While the structure of only one of the two DUF1608 domains of the MA0829 protein was determined the structure of the full-length MA0829 tandem DUF1608 repeat protein (minus the N-terminal signal peptide and C-terminal tether and anchor) could be modeled by virtue of the MA0829 CTR forming the same crystallographic dimer in two different crystal forms. The high degree of primary amino acid sequence identity between the N- and C-terminal DUF1608 domains (79% identical and 87% similar) allowed the homology modeling of the N-terminal DUF1608 amino acid sequence onto one of the DUF1608 domains in the crystallographic DUF1608 CTR dimer thus providing the first high-resolution model of an Archaeal S-layer protein.

A model for the quaternary structure of the M. acetivorans S-layer was proposed based on packing of the MA0829 CTR in a hexagonal lattice in one of the two obtained crystal forms (Protein Data Bank accession number 3U2G). The minimal building block of the S-layer sheet is a trimer of crystallographic MA0829 CTR dimers. Lateral translation of the trimeric unit creates a flat 2-dimensional sheet that has features consistent with the molecular properties of hexagonal archaeal S-layers. The overall appearance of the S-layer resembles a honeycomb structure of hexagonal tiles with center to center spacing between the tiles of ~240 Å and a height of ~45 Å.

Three different types of pores are present in the sheet with "Primary pores" situated on the six-fold symmetry axis and "Trimer pores" on the three-fold symmetry axis. Asymmetric pores are located between the adjacent trimeric building blocks. The size of the pores are sufficiently large to allow the exchange of metabolites between the organism and the external environment. Whereas the protein constituents of lipid-based barriers, such as bacterial outer membranes, can be rapidly modified in response to physiological or environmental stimuli, the large pore sizes of the S-layer composed of MSTP protein subunits are presumably required to allow passage of molecules across a protective barrier whose molecular features are difficult to modify. An interesting feature of the model proposed for the M. acetivorans S-layer is the overwhelmingly negative charge of the surfaces of the S-layer including the pores. The S-layer thus presents a substantial size and charge barrier to the free passage of molecules across the S-layer.

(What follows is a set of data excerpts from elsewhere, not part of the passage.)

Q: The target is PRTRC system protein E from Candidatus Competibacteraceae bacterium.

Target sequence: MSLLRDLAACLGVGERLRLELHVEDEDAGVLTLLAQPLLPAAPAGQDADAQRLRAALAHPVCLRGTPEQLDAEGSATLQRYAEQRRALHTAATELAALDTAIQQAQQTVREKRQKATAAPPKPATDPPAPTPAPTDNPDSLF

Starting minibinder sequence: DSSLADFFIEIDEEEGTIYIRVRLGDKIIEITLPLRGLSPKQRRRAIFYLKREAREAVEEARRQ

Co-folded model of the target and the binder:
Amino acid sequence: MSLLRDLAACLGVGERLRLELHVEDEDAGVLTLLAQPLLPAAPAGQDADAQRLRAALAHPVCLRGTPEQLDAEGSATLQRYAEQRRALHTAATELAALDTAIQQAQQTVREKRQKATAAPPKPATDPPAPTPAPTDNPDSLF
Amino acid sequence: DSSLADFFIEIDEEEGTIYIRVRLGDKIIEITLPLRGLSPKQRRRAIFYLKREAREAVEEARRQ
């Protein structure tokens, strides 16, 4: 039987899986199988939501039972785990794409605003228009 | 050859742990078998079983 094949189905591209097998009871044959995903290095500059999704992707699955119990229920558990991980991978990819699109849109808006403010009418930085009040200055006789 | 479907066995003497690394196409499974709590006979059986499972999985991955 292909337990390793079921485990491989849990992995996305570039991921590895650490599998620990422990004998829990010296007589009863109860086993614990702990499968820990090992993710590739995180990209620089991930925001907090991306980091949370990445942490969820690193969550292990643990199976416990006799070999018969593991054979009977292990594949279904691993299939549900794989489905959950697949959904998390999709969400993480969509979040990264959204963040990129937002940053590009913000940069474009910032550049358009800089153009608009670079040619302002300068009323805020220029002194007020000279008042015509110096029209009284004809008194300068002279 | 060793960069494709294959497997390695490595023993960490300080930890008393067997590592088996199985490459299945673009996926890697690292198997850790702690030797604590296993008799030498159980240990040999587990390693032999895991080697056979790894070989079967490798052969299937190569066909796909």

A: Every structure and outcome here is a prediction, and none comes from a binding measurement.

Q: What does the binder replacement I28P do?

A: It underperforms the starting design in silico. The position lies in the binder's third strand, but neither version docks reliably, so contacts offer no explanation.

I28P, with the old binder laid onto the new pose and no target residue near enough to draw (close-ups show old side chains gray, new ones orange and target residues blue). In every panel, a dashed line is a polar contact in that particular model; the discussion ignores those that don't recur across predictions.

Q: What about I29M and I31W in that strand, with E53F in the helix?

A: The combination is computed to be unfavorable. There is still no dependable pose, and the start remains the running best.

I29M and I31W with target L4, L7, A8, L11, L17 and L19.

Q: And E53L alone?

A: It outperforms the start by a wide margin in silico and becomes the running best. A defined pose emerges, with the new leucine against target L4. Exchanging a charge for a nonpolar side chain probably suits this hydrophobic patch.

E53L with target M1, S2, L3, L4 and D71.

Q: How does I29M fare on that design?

The two structures of the MA0829 CTR have been deposited in the Protein Data Bank: 3U2G is the accession code for the selenomethionine-labeled protein in the P622 space group and 3U2H is the accession code for the unlabeled protein structure in the C2 space group.

==Applications==

S-layers have many potential biotechnology applications. The use of the high-resolution MA0829 structure to facilitate such studies is complicated by difficulties in reconstituting archaeal S-layers in vitro.